UCX is a general-purpose communication framework originally built for InfiniBand. It internally supports protocols including RC, UD, TCP, cuda_ipc (for GPUs on the same node), and cuda_copy (GPU ↔ CPU copy).

On EFA, you can use UCX by setting UCX_TLS=ib, since EFA provides an ibverbs-compatible interface.

• EFA ibverbs implementation (AWS driver)
• rdma-core EFA provider

libfabric (Open Fabrics Interface)

libfabric is the standard abstraction layer for network hardware vendors. It’s composed internally of providers including EFA provider, TCP provider, and SHM provider.

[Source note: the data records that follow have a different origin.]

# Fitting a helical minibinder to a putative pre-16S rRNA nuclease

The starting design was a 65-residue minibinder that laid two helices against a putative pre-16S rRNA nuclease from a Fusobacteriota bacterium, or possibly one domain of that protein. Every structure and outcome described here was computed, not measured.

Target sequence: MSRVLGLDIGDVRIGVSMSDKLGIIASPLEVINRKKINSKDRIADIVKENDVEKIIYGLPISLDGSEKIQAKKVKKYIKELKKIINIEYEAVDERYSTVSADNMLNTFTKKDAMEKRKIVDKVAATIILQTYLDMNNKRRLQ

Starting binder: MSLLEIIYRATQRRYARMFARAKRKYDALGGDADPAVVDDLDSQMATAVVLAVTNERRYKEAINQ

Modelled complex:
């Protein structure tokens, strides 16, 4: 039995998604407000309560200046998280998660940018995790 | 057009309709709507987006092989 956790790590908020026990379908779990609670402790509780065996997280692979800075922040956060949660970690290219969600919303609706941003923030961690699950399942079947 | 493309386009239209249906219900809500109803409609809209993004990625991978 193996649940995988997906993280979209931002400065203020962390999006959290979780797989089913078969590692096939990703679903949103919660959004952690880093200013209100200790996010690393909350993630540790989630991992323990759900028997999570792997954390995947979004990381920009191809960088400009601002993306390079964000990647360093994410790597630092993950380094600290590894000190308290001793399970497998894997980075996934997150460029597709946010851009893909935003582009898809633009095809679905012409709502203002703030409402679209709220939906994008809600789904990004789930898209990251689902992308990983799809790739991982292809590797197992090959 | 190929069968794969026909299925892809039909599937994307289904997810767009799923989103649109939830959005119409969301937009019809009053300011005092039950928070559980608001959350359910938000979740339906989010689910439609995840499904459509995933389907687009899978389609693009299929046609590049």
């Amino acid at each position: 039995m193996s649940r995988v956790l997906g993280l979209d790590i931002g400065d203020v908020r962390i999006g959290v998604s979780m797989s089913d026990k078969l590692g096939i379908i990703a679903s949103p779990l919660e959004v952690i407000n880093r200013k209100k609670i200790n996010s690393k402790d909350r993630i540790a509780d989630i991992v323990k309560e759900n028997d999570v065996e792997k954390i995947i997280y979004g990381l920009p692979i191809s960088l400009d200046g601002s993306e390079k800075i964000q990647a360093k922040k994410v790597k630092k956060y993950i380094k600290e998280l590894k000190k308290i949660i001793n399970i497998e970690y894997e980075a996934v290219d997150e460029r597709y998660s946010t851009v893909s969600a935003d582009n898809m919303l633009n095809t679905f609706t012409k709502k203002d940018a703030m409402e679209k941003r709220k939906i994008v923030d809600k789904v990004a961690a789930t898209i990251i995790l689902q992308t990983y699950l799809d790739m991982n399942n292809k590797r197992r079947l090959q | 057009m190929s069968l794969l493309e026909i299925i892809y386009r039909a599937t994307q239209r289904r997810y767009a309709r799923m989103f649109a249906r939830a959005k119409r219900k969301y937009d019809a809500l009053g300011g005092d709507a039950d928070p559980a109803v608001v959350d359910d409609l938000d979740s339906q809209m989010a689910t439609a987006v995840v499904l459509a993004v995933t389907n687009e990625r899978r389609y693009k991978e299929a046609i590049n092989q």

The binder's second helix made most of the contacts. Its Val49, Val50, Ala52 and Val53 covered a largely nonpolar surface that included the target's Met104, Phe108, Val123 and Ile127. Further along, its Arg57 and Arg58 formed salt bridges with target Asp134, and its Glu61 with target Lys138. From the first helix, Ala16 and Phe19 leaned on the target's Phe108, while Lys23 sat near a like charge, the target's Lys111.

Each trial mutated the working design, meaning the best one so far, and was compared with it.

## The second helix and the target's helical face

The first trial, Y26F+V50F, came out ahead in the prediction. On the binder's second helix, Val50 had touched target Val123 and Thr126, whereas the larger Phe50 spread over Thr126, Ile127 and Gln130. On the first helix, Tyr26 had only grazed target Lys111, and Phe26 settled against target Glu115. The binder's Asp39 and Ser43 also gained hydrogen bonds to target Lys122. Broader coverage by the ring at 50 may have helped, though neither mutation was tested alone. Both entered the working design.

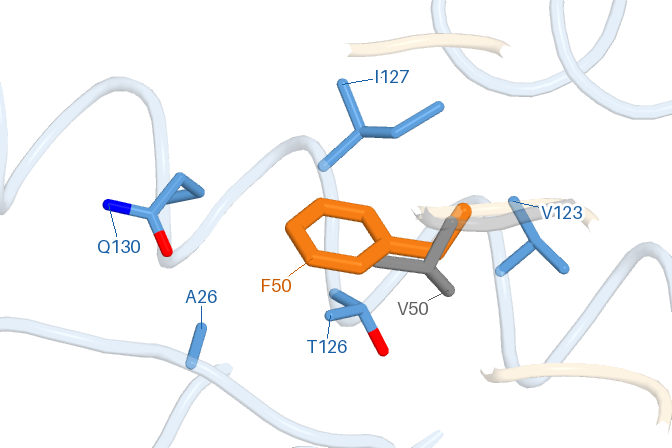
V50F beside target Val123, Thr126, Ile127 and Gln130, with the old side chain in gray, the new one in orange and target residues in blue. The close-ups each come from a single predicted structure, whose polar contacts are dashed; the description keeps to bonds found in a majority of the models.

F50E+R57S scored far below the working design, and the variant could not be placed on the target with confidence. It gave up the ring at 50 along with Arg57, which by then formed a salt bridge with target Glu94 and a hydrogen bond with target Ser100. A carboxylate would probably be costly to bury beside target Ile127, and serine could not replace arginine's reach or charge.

Officially, libfabric appears to be the recommended path, but in practice UCX had better dependency compatibility. With libfabric, I kept running into GPU memory bad address issues, so I ended up deprecating it for my use case.

aws-ofi-nccl (optional)

Since my setup was P/D Disagg, I didn’t need NCCL. However, if your model is large enough to require multi-node setup, or for multi-node training, NCCL is necessary — and in EFA environments, aws-ofi-nccl is required.

NCCL was originally designed for InfiniBand and has a built-in net_ib transport that directly calls IB Verbs APIs. aws-ofi-nccl implements NCCL’s network plugin API and translates it to libfabric’s RDM interface.

efa-nv-peermem

This is a kernel module that enables the NIC to directly access GPU memory. The standard version is nvidia-peermem, but for EFA, efa-nv-peermem is used instead.

By default, NICs can only read CPU memory. efa-nv-peermem bridges the GPU and NIC, enabling direct access. (It’s a GPUDirect RDMA module.)